Angelo Fierro is an American film and television actor.

Fierro, an Italian-American of Sicilian ancestry, was born in Boston's Little Italy, the North End. He first appeared on network television in an automobile commercial for Toyota. Extolled for his menacing looks, his portrayal of the villain has since been quite frequent. Surprisingly adept at comedy, he also has appeared at Stand Up New York comedy club.

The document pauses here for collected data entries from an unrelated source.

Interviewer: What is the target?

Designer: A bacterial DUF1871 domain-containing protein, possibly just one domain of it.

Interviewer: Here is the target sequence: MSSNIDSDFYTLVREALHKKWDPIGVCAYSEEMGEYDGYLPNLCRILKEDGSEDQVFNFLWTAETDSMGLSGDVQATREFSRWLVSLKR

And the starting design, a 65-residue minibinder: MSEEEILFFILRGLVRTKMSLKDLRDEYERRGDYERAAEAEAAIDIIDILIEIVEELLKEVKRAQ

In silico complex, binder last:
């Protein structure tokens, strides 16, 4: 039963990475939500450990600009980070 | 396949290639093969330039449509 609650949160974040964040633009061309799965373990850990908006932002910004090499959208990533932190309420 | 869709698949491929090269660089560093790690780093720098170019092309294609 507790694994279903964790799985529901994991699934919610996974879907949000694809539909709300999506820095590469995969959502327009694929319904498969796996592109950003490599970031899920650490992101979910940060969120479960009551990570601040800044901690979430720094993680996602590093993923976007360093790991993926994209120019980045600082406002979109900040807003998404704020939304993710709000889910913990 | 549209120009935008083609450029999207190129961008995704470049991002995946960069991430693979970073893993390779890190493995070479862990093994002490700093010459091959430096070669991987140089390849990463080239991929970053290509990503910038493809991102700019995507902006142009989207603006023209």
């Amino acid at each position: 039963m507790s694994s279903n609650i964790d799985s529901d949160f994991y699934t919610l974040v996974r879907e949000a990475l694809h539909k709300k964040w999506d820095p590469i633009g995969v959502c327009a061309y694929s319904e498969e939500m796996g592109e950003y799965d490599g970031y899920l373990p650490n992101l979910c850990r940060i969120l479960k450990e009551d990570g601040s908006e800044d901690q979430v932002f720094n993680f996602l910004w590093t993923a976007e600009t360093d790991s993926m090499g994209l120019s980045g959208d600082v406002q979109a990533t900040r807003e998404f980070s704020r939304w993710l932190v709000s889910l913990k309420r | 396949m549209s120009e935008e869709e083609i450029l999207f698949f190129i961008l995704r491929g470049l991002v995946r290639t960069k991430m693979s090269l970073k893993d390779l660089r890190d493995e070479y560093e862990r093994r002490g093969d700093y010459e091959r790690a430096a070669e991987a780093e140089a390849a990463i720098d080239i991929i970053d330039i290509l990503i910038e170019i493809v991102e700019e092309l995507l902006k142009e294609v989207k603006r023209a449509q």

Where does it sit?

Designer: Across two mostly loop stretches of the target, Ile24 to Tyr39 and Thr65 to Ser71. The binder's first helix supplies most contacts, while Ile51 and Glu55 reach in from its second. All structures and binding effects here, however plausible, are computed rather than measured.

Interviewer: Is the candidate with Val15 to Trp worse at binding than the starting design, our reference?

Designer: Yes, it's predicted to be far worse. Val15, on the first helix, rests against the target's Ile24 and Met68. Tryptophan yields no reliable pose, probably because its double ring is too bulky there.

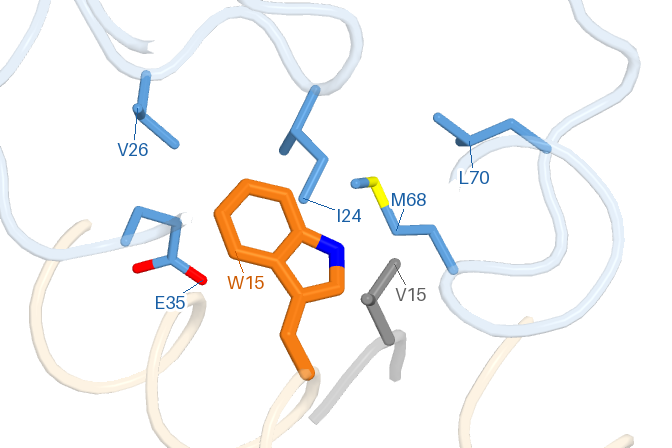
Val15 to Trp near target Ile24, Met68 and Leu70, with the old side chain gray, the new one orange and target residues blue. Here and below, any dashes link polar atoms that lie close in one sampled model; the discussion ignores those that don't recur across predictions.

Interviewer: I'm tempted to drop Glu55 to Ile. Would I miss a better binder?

He starred on the TV series Breaking Vegas as the real-life counterfeiter, Louis Colavecchio, and had a recurring role as the Russian mobster, Vladimir, on the TV series Ocean Ave., starring Victoria Jackson and Megan Fox. He also appeared in the movies Señorita Justice as Carlos Rios, with Eva Longoria and Final Engagement as gangster John Knight, with Peter Greene. He has made guest appearances on TV shows such as the Michael Jackson Trial and Untold Stories of the ER, and is well known for his Tony Soprano parody in an Andalusia Olive Oil commercial, with the tag line: "Are you wearing a wire?"

Fierro studied acting at Florida Atlantic University, where he graduated with degrees in marketing and international business, having started theater too late to pursue a Bachelor of Fine Arts. He continues to follow an acting career in New York.